A genesis-size fête is my starting place! God’s “Big Bang” fills creation with light. Light is the first great unknown. Light teams with mass and gives us E=mc2 ushering in the Atomic Age. The Astrophysicist measures distances to the stars in Light Years: Each light year about 5.88 trillion miles. And I like the ancient Psalmist in considering this same night sky, pondering my place in the scheme of things, feel myself addressed by star-distant deeps calling to my interior deeps with an insistence I cannot put aside.

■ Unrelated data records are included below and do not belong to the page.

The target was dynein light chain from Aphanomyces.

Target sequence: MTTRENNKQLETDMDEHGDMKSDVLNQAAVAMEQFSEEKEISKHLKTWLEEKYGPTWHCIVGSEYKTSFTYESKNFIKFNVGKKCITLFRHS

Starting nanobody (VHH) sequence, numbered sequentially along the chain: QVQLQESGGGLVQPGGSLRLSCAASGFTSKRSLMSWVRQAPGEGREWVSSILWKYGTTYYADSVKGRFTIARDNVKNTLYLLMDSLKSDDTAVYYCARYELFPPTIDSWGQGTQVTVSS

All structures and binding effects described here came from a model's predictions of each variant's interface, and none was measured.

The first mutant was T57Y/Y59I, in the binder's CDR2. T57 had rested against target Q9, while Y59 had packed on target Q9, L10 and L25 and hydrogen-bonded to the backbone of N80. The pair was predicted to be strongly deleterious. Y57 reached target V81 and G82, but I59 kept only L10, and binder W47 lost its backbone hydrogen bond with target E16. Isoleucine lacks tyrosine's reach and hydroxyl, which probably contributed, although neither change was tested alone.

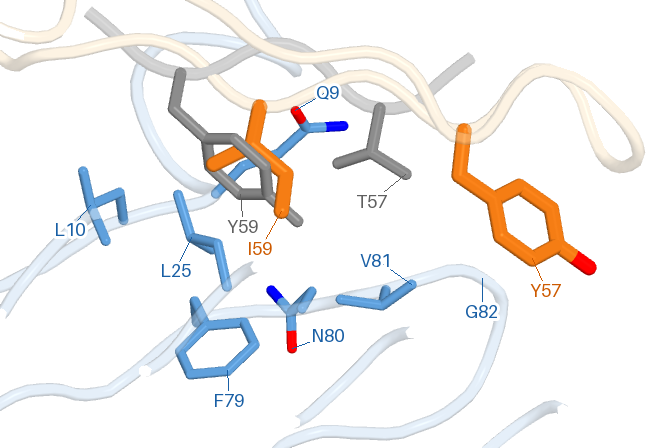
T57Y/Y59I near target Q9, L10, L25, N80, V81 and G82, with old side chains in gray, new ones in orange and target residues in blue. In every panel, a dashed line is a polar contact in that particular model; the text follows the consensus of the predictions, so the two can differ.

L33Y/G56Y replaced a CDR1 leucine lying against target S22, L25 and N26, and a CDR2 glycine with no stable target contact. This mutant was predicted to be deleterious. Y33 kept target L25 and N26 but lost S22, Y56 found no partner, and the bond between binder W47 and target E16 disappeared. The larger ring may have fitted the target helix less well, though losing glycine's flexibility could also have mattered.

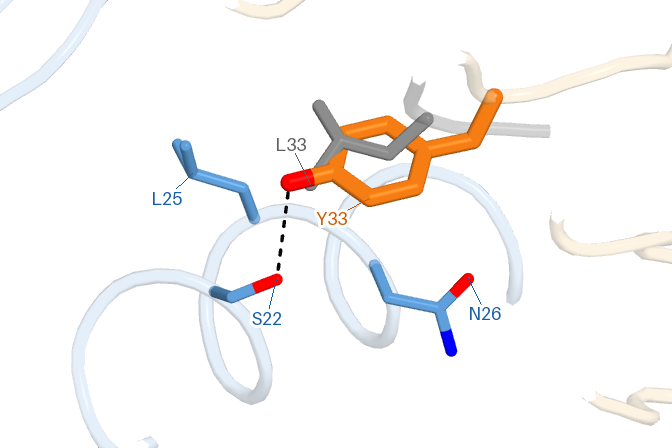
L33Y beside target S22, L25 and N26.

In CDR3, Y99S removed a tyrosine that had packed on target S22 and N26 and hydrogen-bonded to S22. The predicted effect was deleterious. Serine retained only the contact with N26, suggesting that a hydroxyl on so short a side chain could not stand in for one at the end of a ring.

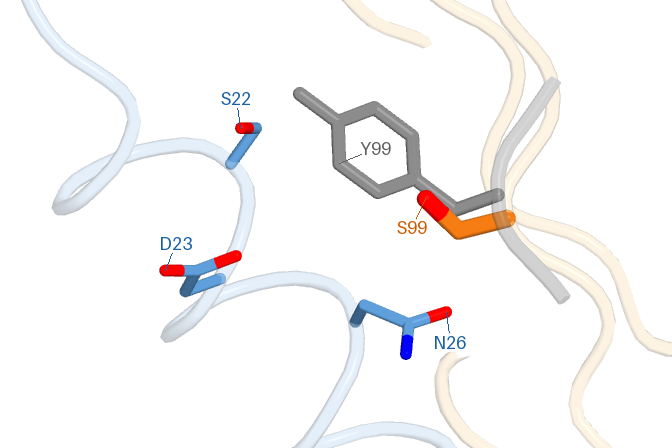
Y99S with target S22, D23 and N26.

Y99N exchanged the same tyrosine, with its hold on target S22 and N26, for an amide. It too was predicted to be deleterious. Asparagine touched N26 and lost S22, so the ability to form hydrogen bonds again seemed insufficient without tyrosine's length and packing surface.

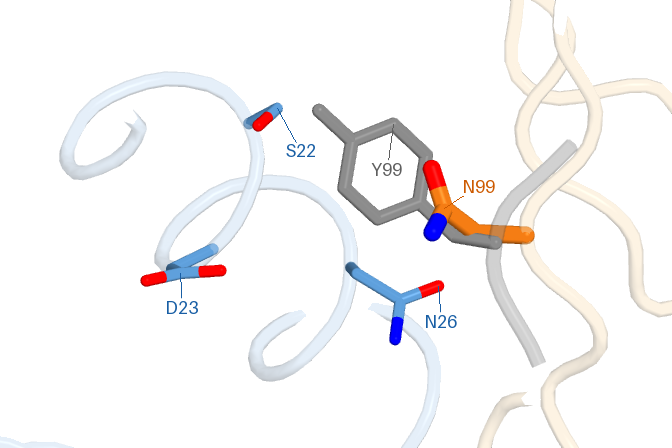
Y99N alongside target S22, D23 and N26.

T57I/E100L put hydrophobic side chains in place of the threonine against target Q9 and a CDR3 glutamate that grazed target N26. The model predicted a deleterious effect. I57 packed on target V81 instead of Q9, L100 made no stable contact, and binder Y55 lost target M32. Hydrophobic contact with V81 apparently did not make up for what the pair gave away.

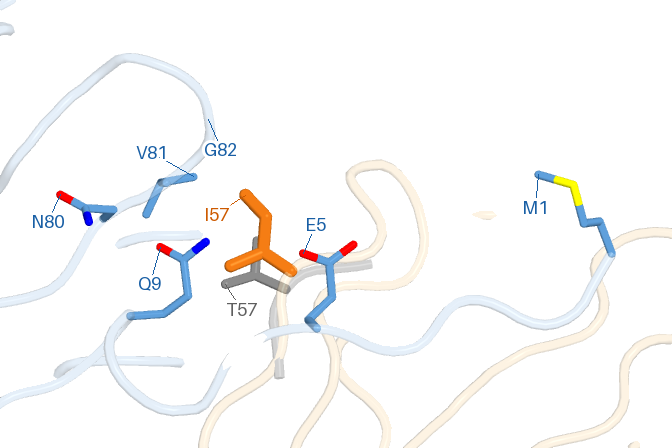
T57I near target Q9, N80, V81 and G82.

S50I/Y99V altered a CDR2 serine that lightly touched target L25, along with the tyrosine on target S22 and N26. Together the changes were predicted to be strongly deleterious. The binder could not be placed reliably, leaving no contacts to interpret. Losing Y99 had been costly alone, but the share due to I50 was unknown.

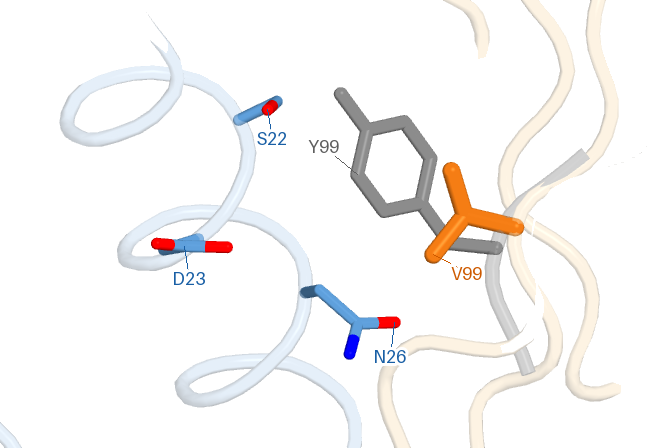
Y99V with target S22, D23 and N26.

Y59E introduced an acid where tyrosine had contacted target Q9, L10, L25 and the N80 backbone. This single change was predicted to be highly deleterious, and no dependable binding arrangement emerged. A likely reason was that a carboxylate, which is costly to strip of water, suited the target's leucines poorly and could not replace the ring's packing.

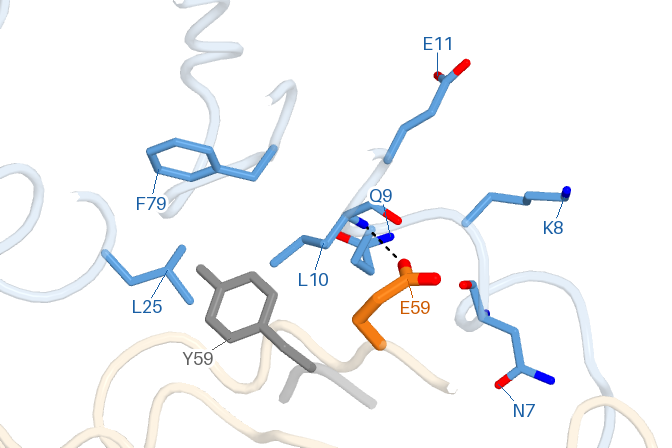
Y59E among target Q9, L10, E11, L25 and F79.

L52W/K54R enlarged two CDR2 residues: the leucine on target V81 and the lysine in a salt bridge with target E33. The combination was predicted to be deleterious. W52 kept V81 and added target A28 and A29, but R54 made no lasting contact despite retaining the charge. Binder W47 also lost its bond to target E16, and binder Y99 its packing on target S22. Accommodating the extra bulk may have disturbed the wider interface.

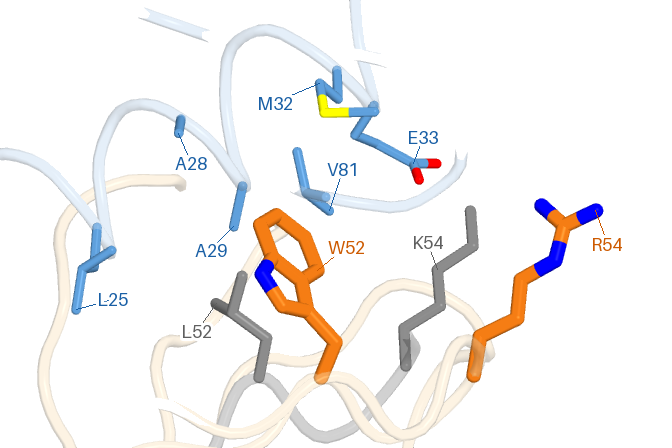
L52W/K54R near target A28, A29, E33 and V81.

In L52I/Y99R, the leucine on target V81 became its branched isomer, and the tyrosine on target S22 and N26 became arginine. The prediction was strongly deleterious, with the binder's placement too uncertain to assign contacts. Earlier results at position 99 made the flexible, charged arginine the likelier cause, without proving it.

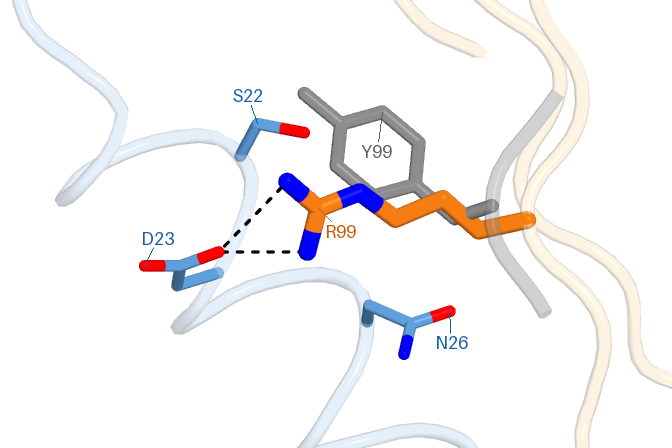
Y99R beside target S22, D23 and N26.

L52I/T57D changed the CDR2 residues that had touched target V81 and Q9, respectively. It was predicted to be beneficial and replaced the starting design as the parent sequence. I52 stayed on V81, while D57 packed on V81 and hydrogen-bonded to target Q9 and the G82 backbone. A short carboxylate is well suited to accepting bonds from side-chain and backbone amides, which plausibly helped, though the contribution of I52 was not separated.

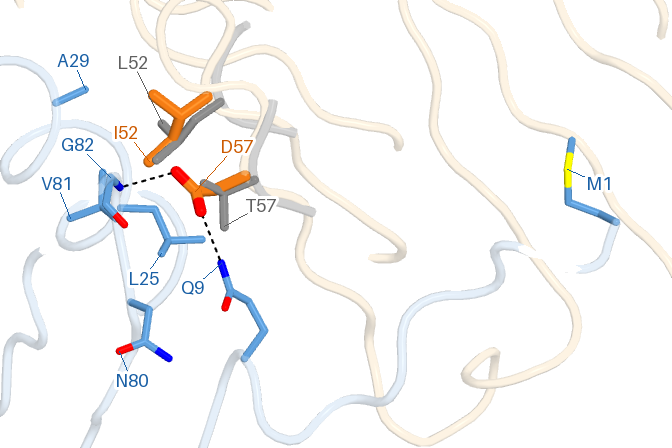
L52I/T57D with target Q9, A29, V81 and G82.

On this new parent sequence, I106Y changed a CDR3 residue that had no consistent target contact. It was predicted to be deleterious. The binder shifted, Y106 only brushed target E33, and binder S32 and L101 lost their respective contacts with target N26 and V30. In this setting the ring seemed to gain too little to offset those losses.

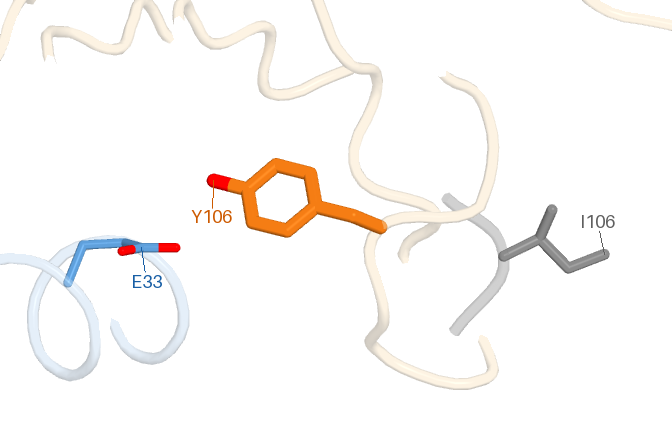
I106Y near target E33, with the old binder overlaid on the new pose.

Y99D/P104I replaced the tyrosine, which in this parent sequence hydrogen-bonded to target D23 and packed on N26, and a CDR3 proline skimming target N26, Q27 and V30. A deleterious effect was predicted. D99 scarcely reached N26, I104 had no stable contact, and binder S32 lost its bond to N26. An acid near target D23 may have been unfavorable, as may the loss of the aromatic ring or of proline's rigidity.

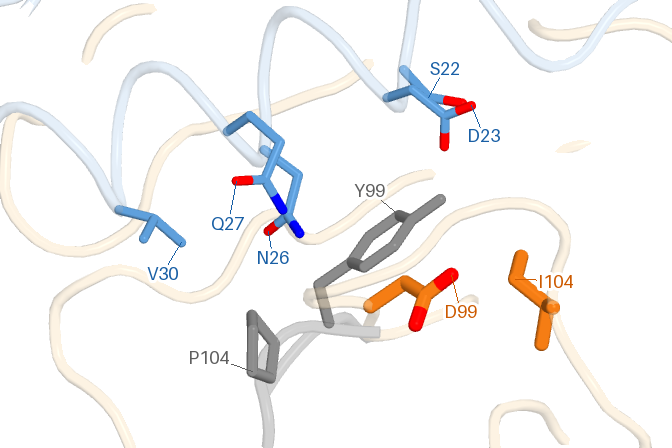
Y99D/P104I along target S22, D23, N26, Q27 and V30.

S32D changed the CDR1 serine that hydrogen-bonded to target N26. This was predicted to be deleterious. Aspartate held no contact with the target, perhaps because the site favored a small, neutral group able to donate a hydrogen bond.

How is it that starlight can elicit enigmatic excitements from my mind – this mass of neurons, and circuits suspended in fats and water? “Light, light, more light!” they tell us that the dying Goethe cried. Light in the Bible equals God’s mysterious biding … especially, Christianly understood, in the inscrutable person of Jesus.

This bazaar engenders astonishment and surprise! Portia in Shakespeare’s “Merchant of Venice” speaking of light said, “How far that little candle throws his beams! So shines a good deed in a naughty world.” Scriptures speak of God who is light upon our way – this unfaltering beam falling upon our life’s path, oddly radiating from Jesus’ life and words. His life is our signage in a darkened and “naughty world.” Admittedly, we are not strangers to the dark, as we carry within figments of the dark that have robbed many of psychological composure and peace causing an impoverishment of soul. Perhaps this dark is shaped by an interior emptiness and bad dreams, worse still, by recriminations for loving deeds not done. Not only is there inner dark; also we are becoming aware of the enormous effort and fatigue behind humanity’s vision and control of civilization. So thin is the membrane separating this world’s dark and the light that would bring us into a safer tomorrow, that it is with anxious spirits we long to move from this darkness into God’s marvelous light.

Orienting our minds biblically, we receive with joy the good news that “God is light and in him is no darkness at all” (I John 1:5). Walking in the light of the Lord is to confess God’s claim upon our lives. In this light we become alert to the perils upon our way – most significantly, the fray beyond our reach constituted by that over which we have little or no control; and closer to personal experience … particularly, “the trivializing of our values, attitudes and actions.” Still, we can rejoice, as walking “in the light of the Lord” is the road to paradise. Author and anthropologist, Loren Eiseley, once described our bodies as magical vessels, linked to an element it cannot produce. Only the green plant, he said, knows the secret of transforming the light coming to it across the far reaches of space. But is this so? There is no metaphor so right in illustrating the wonder and intricacy of our relationship to God as God being the transforming light invading our minds and spirits.